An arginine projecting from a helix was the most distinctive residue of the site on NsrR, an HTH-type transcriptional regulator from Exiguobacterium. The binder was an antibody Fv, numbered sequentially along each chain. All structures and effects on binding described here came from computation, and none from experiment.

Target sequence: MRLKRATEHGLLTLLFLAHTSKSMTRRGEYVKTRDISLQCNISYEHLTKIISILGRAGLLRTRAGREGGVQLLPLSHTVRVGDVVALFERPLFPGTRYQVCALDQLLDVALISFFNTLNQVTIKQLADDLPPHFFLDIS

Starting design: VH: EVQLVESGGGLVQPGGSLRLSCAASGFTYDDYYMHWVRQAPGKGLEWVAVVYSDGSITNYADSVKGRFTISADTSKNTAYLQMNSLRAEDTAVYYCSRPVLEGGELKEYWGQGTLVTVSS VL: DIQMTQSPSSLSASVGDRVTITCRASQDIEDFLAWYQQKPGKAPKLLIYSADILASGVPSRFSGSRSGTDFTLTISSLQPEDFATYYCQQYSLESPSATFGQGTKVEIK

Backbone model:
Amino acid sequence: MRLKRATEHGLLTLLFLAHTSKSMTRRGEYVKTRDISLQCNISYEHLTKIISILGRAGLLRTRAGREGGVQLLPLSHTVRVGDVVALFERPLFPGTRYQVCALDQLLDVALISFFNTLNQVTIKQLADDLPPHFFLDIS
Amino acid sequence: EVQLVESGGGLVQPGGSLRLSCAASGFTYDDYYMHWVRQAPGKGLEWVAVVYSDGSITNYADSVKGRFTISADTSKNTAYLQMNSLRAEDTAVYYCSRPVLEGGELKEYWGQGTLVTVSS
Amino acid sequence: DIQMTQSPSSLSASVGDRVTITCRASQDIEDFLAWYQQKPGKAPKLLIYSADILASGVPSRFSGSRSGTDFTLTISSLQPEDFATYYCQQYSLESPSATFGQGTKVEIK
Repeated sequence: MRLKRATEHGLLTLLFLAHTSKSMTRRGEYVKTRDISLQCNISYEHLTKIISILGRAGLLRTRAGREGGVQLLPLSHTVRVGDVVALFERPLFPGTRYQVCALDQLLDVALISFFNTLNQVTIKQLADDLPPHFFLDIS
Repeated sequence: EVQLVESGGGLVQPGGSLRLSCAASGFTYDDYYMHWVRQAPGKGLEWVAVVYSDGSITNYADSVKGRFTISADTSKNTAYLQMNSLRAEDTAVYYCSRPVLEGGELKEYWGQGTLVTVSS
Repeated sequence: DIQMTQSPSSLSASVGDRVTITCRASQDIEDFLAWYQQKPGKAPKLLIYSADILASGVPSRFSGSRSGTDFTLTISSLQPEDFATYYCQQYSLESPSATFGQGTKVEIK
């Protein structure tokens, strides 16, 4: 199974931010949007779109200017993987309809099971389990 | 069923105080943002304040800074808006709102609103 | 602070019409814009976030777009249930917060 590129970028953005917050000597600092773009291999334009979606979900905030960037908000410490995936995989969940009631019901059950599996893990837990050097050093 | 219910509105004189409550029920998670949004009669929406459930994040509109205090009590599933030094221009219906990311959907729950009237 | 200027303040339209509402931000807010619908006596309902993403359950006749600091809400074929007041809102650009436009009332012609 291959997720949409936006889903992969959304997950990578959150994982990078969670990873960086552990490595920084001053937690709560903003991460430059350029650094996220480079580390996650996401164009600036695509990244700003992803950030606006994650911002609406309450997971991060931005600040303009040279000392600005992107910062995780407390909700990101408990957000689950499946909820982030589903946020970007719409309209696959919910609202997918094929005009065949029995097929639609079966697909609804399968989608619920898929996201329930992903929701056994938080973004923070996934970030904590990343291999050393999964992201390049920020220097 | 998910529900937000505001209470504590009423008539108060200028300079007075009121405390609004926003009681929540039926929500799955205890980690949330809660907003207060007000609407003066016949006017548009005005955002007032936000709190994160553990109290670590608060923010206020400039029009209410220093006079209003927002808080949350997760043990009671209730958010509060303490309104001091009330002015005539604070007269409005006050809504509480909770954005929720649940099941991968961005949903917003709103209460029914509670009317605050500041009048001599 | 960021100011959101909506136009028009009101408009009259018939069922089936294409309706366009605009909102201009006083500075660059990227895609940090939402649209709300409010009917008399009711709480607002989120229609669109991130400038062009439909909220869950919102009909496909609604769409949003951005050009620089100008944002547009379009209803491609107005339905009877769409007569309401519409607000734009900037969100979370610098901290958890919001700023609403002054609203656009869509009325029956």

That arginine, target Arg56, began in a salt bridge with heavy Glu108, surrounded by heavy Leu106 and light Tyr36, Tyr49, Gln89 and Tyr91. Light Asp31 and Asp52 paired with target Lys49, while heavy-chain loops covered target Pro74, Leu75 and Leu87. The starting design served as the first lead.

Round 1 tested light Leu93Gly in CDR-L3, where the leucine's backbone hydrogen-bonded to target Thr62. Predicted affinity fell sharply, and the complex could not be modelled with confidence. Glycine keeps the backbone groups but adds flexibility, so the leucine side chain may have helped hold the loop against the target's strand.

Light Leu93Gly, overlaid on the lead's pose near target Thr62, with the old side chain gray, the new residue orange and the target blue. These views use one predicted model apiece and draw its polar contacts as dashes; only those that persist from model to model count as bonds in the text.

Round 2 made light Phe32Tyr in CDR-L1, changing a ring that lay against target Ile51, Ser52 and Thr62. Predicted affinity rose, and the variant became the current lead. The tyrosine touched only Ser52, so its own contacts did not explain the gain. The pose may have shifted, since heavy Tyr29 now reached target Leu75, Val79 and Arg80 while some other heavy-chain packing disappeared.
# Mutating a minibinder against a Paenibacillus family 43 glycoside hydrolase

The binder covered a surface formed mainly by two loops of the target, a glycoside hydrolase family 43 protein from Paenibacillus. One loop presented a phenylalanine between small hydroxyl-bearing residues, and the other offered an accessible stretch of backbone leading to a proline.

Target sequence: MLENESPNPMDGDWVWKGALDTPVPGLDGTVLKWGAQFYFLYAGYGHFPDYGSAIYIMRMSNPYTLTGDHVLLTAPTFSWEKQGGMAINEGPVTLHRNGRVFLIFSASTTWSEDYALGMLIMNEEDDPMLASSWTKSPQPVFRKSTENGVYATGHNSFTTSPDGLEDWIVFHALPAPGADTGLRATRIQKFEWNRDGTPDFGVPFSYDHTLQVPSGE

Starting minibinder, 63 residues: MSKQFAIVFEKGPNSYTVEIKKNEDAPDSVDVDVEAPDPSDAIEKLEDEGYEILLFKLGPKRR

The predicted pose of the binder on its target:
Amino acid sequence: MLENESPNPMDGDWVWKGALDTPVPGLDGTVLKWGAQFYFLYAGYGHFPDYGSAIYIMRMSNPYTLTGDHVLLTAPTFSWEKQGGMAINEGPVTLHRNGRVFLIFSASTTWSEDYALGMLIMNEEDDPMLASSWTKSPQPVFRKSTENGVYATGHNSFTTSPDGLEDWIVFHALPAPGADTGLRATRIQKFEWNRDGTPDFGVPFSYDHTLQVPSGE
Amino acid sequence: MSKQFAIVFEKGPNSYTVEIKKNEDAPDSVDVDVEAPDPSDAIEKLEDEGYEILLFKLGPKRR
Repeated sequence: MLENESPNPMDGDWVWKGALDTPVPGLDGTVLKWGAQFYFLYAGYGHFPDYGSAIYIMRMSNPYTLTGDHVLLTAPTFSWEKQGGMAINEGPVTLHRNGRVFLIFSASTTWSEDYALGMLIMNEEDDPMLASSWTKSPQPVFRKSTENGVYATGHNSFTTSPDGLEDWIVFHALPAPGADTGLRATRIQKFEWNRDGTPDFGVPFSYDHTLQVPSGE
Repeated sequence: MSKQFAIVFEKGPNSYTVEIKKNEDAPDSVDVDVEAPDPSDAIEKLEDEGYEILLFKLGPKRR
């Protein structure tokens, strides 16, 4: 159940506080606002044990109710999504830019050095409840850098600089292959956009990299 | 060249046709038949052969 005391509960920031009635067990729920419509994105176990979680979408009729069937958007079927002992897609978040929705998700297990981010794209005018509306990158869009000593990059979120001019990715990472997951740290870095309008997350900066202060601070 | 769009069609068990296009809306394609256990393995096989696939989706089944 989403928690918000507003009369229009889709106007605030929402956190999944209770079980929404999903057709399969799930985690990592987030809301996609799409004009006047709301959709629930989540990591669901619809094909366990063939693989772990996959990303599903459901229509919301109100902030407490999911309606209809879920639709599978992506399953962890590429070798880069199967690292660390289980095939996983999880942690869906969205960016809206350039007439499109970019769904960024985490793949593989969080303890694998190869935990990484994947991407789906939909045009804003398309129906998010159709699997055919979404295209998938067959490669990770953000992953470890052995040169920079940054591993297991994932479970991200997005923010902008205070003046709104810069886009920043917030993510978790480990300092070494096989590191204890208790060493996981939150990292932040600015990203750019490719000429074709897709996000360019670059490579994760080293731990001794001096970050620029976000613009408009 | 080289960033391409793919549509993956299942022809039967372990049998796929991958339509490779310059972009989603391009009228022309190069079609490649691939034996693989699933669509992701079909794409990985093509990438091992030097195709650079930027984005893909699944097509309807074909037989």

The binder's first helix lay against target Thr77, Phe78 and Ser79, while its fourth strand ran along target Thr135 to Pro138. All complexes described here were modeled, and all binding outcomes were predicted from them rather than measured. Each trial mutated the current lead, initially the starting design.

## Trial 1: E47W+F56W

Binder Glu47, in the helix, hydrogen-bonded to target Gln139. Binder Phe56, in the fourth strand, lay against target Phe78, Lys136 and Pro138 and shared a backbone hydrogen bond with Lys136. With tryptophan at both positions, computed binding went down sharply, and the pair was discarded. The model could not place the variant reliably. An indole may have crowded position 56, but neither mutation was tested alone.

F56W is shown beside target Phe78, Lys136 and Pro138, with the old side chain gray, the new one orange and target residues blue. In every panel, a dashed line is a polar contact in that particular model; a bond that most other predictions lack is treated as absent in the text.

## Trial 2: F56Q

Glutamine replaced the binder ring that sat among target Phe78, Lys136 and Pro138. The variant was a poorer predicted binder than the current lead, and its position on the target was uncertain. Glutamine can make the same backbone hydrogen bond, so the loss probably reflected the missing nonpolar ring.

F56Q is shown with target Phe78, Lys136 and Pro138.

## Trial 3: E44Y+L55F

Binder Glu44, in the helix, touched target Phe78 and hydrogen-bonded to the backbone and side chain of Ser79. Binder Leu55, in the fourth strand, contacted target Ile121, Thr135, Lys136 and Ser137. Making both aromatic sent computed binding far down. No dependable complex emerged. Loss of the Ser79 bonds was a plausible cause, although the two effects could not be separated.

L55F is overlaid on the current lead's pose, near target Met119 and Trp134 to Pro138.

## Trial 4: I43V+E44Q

------------------------

**REQUIRED WORK**:
In the material above, locate the line containing "## Trial 3: E44Y+L55F" and the line containing "Binder Glu44, in". Transcribe exactly those two lines and every line between them, and nothing more.

**SOLUTION FOR THIS TASK**:
## Trial 3: E44Y+L55F

Binder Glu44, in the helix, touched target Phe78 and hydrogen-bonded to the backbone and side chain of Ser79. Binder Leu55, in the fourth strand, contacted target Ile121, Thr135, Lys136 and Ser137. Making both aromatic sent computed binding far down. No dependable complex emerged. Loss of the Ser79 bonds was a plausible cause, although the two effects could not be separated.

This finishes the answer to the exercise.